[[ Data excerpts, beginning ]]

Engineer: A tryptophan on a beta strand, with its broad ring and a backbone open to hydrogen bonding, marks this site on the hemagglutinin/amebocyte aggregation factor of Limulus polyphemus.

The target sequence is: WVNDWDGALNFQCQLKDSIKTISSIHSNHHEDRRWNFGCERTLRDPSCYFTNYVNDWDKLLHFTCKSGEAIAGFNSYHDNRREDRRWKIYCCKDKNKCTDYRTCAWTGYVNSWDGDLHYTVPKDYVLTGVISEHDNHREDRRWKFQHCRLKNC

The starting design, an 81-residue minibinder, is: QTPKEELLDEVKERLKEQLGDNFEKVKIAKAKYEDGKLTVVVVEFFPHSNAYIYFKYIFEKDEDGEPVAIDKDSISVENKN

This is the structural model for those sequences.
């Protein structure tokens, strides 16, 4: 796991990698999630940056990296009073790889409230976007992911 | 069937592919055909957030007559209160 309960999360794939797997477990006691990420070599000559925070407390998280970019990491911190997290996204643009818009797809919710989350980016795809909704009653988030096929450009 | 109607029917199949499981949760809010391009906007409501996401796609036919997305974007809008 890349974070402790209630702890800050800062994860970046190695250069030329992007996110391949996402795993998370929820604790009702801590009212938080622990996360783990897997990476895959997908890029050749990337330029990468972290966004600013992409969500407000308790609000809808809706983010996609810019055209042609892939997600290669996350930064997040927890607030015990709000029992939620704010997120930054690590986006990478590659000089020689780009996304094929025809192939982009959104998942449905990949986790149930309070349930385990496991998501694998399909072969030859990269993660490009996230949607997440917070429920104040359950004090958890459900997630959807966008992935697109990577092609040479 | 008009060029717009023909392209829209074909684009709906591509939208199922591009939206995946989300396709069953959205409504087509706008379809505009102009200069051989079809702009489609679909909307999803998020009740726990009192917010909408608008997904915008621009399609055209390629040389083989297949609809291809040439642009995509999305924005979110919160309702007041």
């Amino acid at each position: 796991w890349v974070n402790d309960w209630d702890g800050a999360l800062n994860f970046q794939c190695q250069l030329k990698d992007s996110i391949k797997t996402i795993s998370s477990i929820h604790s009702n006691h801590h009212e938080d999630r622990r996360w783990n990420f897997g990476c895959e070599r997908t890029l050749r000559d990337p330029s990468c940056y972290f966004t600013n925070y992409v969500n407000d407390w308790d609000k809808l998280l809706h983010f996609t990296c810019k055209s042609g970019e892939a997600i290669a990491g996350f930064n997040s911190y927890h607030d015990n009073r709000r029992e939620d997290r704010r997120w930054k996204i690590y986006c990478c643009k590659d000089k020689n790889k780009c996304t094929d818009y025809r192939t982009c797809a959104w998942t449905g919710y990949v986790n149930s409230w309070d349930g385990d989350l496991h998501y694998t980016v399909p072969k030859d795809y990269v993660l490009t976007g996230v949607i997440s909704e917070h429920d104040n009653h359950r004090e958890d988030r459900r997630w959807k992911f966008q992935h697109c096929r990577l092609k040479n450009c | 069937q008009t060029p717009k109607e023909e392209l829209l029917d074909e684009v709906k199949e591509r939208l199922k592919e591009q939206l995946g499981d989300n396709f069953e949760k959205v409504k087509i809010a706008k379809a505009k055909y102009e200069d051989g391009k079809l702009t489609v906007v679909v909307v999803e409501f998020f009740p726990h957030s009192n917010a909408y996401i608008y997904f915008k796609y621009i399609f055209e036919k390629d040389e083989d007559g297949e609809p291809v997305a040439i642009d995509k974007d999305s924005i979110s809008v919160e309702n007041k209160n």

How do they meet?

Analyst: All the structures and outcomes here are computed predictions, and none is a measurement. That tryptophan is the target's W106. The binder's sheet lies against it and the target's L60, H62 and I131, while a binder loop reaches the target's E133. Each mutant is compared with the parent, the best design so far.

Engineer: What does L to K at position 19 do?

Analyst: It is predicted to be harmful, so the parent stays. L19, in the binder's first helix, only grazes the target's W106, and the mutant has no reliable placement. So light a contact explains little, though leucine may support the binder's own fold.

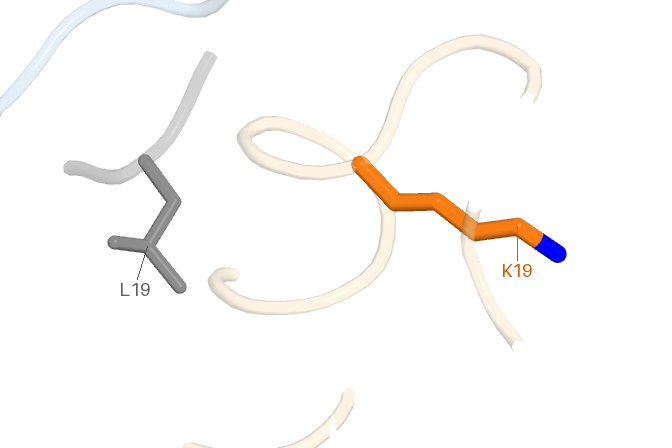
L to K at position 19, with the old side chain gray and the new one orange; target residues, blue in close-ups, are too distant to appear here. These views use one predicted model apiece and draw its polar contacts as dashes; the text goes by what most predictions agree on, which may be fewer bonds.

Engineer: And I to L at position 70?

[[ Data excerpts, end ]]

Work instructions:
If an entry contains an image, skip the image and return the rest of the listing unchanged.

Output of the exercise:
Engineer: A tryptophan on a beta strand, with its broad ring and a backbone open to hydrogen bonding, marks this site on the hemagglutinin/amebocyte aggregation factor of Limulus polyphemus.

The target sequence is: WVNDWDGALNFQCQLKDSIKTISSIHSNHHEDRRWNFGCERTLRDPSCYFTNYVNDWDKLLHFTCKSGEAIAGFNSYHDNRREDRRWKIYCCKDKNKCTDYRTCAWTGYVNSWDGDLHYTVPKDYVLTGVISEHDNHREDRRWKFQHCRLKNC

The starting design, an 81-residue minibinder, is: QTPKEELLDEVKERLKEQLGDNFEKVKIAKAKYEDGKLTVVVVEFFPHSNAYIYFKYIFEKDEDGEPVAIDKDSISVENKN

This is the structural model for those sequences.
């Protein structure tokens, strides 16, 4: 796991990698999630940056990296009073790889409230976007992911 | 069937592919055909957030007559209160 309960999360794939797997477990006691990420070599000559925070407390998280970019990491911190997290996204643009818009797809919710989350980016795809909704009653988030096929450009 | 109607029917199949499981949760809010391009906007409501996401796609036919997305974007809008 890349974070402790209630702890800050800062994860970046190695250069030329992007996110391949996402795993998370929820604790009702801590009212938080622990996360783990897997990476895959997908890029050749990337330029990468972290966004600013992409969500407000308790609000809808809706983010996609810019055209042609892939997600290669996350930064997040927890607030015990709000029992939620704010997120930054690590986006990478590659000089020689780009996304094929025809192939982009959104998942449905990949986790149930309070349930385990496991998501694998399909072969030859990269993660490009996230949607997440917070429920104040359950004090958890459900997630959807966008992935697109990577092609040479 | 008009060029717009023909392209829209074909684009709906591509939208199922591009939206995946989300396709069953959205409504087509706008379809505009102009200069051989079809702009489609679909909307999803998020009740726990009192917010909408608008997904915008621009399609055209390629040389083989297949609809291809040439642009995509999305924005979110919160309702007041």
């Amino acid at each position: 796991w890349v974070n402790d309960w209630d702890g800050a999360l800062n994860f970046q794939c190695q250069l030329k990698d992007s996110i391949k797997t996402i795993s998370s477990i929820h604790s009702n006691h801590h009212e938080d999630r622990r996360w783990n990420f897997g990476c895959e070599r997908t890029l050749r000559d990337p330029s990468c940056y972290f966004t600013n925070y992409v969500n407000d407390w308790d609000k809808l998280l809706h983010f996609t990296c810019k055209s042609g970019e892939a997600i290669a990491g996350f930064n997040s911190y927890h607030d015990n009073r709000r029992e939620d997290r704010r997120w930054k996204i690590y986006c990478c643009k590659d000089k020689n790889k780009c996304t094929d818009y025809r192939t982009c797809a959104w998942t449905g919710y990949v986790n149930s409230w309070d349930g385990d989350l496991h998501y694998t980016v399909p072969k030859d795809y990269v993660l490009t976007g996230v949607i997440s909704e917070h429920d104040n009653h359950r004090e958890d988030r459900r997630w959807k992911f966008q992935h697109c096929r990577l092609k040479n450009c | 069937q008009t060029p717009k109607e023909e392209l829209l029917d074909e684009v709906k199949e591509r939208l199922k592919e591009q939206l995946g499981d989300n396709f069953e949760k959205v409504k087509i809010a706008k379809a505009k055909y102009e200069d051989g391009k079809l702009t489609v906007v679909v909307v999803e409501f998020f009740p726990h957030s009192n917010a909408y996401i608008y997904f915008k796609y621009i399609f055209e036919k390629d040389e083989d007559g297949e609809p291809v997305a040439i642009d995509k974007d999305s924005i979110s809008v919160e309702n007041k209160n």

How do they meet?

Analyst: All the structures and outcomes here are computed predictions, and none is a measurement. That tryptophan is the target's W106. The binder's sheet lies against it and the target's L60, H62 and I131, while a binder loop reaches the target's E133. Each mutant is compared with the parent, the best design so far.

Engineer: What does L to K at position 19 do?

Analyst: It is predicted to be harmful, so the parent stays. L19, in the binder's first helix, only grazes the target's W106, and the mutant has no reliable placement. So light a contact explains little, though leucine may support the binder's own fold.

L to K at position 19, with the old side chain gray and the new one orange; target residues, blue in close-ups, are too distant to appear here. These views use one predicted model apiece and draw its polar contacts as dashes; the text goes by what most predictions agree on, which may be fewer bonds.

Engineer: And I to L at position 70?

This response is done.